> RECORDS SUPPLIED:

▶

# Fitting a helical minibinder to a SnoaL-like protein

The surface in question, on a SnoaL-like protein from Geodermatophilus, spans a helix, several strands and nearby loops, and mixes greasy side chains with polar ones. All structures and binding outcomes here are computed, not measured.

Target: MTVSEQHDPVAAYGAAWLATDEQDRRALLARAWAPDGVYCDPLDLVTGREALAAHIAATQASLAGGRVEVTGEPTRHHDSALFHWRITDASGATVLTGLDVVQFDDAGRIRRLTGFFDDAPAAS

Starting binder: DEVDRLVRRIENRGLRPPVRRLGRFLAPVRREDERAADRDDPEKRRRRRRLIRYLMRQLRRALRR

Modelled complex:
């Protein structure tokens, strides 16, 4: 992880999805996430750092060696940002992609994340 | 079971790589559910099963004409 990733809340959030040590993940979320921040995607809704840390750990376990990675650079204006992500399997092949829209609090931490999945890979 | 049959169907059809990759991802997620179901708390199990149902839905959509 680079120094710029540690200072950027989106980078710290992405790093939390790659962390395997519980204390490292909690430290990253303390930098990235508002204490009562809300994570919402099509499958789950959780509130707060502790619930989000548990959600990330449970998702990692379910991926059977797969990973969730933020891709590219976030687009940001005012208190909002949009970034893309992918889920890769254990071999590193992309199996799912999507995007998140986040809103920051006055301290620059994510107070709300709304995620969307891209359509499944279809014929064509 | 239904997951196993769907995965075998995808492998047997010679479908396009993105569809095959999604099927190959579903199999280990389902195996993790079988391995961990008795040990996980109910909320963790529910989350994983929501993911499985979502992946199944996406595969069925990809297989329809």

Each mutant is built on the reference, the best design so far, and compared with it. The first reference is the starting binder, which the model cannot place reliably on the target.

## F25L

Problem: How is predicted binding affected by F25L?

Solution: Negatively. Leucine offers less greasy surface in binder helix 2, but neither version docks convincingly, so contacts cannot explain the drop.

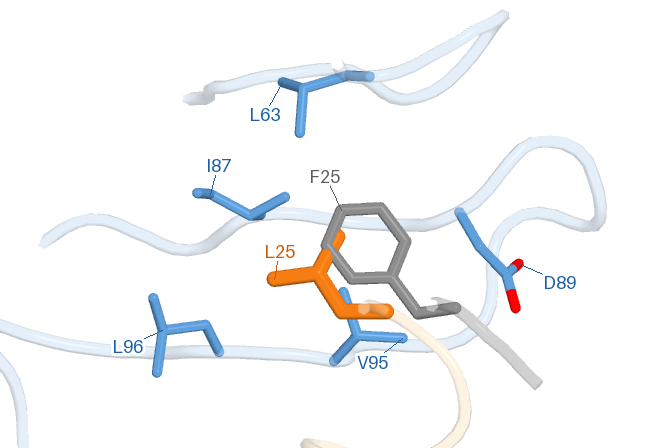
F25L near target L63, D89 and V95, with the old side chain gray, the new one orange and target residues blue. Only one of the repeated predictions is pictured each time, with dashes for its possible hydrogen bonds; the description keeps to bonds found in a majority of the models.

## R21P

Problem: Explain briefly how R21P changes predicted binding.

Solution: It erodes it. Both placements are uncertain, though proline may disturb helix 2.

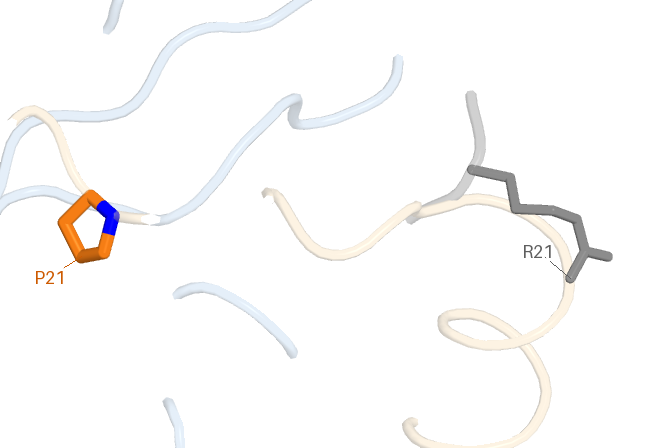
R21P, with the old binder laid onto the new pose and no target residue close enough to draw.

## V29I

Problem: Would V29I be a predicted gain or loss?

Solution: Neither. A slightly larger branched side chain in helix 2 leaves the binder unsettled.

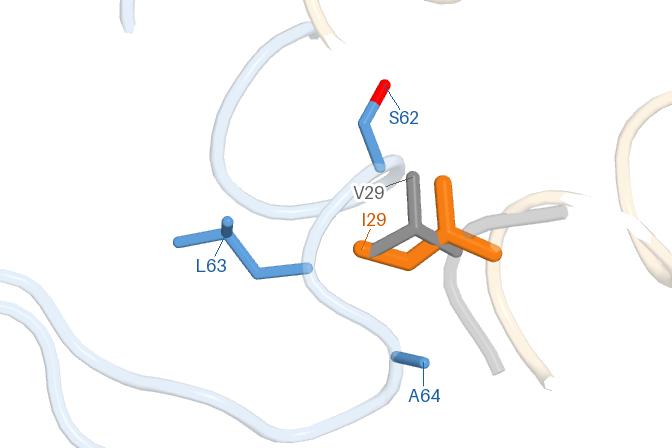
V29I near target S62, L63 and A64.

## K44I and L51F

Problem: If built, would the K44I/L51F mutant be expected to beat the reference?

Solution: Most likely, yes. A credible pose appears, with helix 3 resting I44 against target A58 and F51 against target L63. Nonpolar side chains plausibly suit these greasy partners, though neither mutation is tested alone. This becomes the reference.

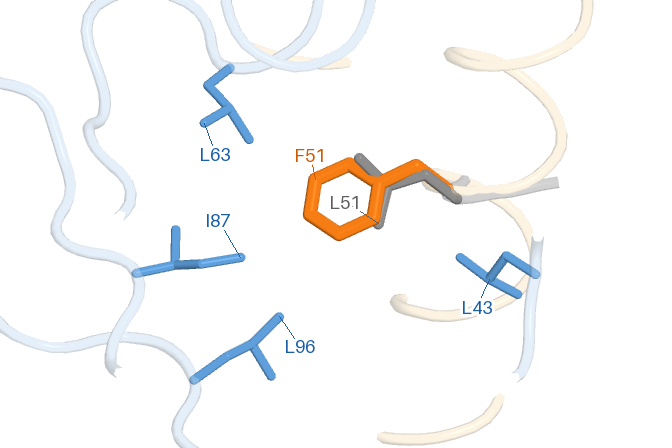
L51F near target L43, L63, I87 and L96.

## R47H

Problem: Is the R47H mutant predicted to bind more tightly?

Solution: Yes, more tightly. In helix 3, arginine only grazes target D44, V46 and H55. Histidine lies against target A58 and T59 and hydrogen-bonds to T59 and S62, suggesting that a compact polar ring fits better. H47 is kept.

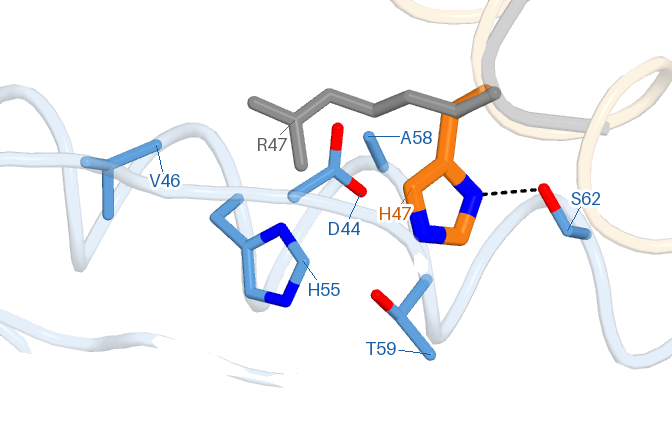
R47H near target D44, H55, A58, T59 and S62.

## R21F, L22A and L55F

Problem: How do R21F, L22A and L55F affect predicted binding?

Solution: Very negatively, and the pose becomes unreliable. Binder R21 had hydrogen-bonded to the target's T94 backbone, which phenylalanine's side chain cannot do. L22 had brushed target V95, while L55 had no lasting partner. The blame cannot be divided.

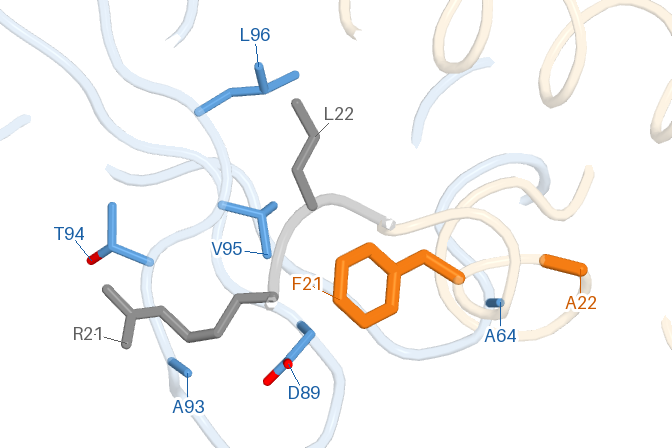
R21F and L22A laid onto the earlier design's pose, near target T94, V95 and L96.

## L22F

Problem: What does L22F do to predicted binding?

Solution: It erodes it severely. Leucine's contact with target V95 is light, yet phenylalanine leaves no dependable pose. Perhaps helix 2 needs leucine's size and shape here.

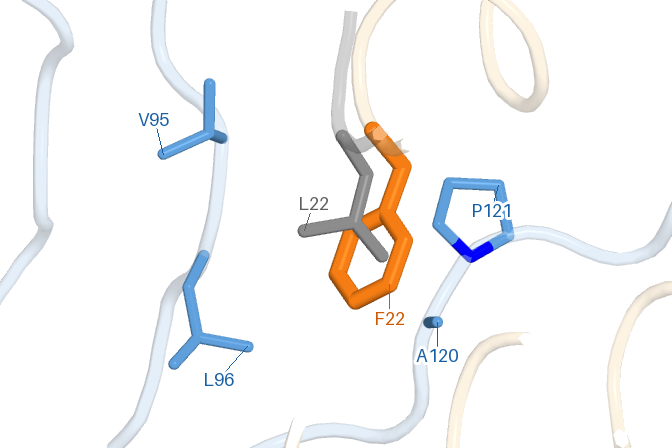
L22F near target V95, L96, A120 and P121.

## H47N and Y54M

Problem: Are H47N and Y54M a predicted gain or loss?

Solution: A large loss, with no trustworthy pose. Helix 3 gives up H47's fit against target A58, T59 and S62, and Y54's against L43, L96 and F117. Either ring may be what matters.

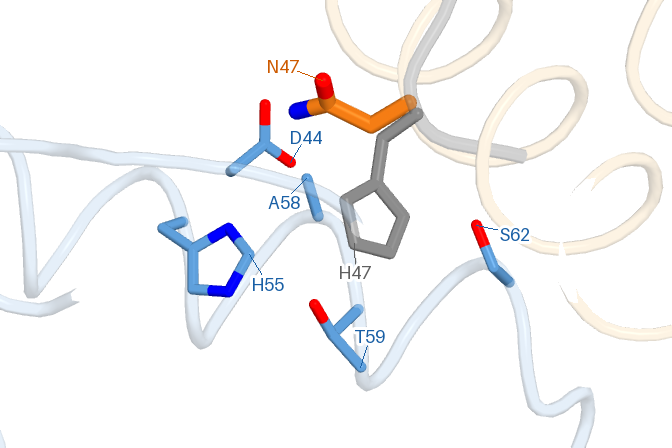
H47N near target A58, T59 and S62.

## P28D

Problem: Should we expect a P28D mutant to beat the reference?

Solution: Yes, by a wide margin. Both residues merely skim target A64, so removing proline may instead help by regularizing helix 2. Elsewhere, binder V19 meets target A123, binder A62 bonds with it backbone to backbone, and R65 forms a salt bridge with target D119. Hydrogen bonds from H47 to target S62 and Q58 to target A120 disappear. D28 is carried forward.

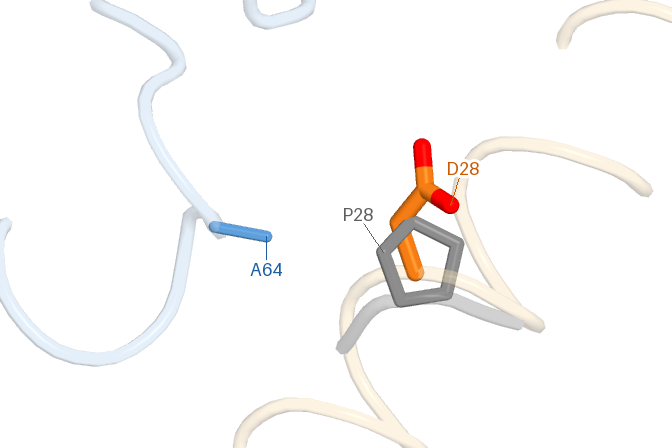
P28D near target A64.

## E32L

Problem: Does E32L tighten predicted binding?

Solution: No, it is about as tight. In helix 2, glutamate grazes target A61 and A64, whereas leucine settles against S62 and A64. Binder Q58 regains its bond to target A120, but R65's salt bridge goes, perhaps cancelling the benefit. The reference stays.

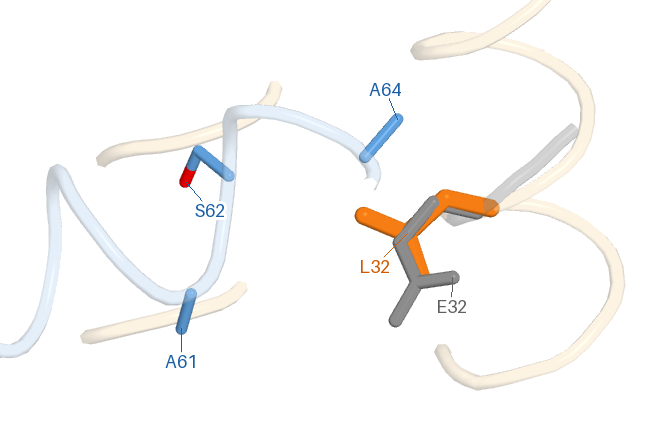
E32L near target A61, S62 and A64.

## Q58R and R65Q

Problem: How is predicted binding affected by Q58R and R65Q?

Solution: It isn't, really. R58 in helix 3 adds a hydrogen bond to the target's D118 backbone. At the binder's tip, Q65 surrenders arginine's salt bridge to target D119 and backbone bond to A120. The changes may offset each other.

◀

> YOUR INSTRUCTIONS:
Take each line above that holds the string "laid" and copy it.

> TASK RESPONSE:
R21P, with the old binder laid onto the new pose and no target residue close enough to draw.
R21F and L22A laid onto the earlier design's pose, near target T94, V95 and L96.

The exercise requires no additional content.